Hierarchical Control for Robust Standing Stability and Fall Recovery of Task-Performing Humanoid Robots

Abstract

Maintaining robust standing stability is critical for humanoid robots performing precision manipulation tasks, where traditional balance strategies (e.g., stepping) can disrupt task execution. Designing a controller that ensures both stability and effective disturbance rejection is challenging, as these goals impose conflicting requirements on body sway and stepping behavior.

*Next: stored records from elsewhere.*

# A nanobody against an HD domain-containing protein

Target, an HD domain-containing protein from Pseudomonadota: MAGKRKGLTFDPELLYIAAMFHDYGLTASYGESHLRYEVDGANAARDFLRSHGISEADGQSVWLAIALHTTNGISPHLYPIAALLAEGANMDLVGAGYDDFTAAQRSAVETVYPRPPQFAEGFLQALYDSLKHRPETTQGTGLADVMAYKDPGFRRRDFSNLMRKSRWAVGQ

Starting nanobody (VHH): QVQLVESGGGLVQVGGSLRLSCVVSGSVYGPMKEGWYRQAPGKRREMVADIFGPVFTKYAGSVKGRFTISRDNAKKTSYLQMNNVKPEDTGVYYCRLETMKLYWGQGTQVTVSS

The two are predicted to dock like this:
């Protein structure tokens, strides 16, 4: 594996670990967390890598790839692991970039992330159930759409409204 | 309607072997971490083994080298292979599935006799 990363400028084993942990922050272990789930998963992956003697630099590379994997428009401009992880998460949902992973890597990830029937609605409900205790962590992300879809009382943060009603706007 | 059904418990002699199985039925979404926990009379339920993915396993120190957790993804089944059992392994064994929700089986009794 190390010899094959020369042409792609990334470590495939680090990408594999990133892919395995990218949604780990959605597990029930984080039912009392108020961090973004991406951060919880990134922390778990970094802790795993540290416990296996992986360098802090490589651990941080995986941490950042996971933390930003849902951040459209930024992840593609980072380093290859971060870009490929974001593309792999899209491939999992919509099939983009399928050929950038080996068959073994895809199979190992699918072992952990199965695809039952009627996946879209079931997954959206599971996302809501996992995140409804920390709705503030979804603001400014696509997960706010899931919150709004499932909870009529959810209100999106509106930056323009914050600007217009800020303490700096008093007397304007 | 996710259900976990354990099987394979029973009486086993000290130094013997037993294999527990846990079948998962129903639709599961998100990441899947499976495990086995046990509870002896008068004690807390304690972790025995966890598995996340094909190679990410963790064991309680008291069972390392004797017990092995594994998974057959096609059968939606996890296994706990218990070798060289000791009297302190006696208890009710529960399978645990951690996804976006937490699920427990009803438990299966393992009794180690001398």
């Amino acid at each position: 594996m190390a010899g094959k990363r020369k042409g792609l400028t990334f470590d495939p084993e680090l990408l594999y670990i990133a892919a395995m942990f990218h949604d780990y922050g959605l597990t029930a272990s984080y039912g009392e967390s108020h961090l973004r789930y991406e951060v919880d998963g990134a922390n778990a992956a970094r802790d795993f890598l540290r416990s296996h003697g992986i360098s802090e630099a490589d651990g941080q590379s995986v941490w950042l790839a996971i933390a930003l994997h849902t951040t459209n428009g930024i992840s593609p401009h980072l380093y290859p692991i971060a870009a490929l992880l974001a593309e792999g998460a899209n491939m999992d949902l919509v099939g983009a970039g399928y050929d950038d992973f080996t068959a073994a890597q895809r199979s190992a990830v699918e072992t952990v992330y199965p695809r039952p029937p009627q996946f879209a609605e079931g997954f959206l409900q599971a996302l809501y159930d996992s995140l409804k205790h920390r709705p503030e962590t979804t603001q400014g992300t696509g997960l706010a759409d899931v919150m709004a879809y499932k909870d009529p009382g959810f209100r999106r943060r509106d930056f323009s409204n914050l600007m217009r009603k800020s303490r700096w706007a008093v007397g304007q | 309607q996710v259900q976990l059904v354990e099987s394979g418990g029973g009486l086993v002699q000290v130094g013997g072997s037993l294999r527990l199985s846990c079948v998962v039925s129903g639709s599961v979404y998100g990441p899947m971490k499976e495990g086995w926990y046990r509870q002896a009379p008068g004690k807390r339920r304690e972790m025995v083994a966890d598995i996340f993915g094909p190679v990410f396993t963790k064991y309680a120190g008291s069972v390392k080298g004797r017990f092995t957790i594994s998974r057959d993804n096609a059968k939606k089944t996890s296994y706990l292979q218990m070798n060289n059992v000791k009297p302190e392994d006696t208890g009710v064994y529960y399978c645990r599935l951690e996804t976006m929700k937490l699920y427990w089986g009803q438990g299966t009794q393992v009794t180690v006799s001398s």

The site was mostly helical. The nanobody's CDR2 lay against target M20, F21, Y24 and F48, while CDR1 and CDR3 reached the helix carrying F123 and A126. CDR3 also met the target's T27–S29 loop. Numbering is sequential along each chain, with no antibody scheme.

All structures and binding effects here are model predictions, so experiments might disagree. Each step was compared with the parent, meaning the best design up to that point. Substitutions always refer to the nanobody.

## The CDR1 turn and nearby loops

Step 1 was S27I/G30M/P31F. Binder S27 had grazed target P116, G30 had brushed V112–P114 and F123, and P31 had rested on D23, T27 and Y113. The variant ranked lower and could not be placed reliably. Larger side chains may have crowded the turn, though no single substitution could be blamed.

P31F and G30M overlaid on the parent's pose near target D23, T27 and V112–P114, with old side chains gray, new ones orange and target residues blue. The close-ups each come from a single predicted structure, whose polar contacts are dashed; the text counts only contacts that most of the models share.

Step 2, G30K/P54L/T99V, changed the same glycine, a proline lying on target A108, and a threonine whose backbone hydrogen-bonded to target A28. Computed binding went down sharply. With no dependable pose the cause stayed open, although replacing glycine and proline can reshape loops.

To address this, we propose a hierarchical control framework that decouples these objectives into three parts: (1) a Task-Oriented Standing Policy trained via reinforcement learning with strict penalties on stepping and body sway, specialized for non-stepping disturbance rejection; (2) Ankle Strategy Modulation embedded within the standing policy, which dynamically adjusts the Zero-Moment Point (ZMP) to eliminate Divergent Component of Motion (DCM) errors, thereby accelerating recovery from disturbances; and (3) a fall prediction and recovery mechanism that triggers a transition to a robust stepping policy when disturbances exceed the stability threshold. Extensive experiments on a Q-series humanoid robot, in both simulation and hardware, validate the controller’s effectiveness. We achieved a 100% task success rate over 100 trials in practical scenarios including robot archery and part grasping/placement.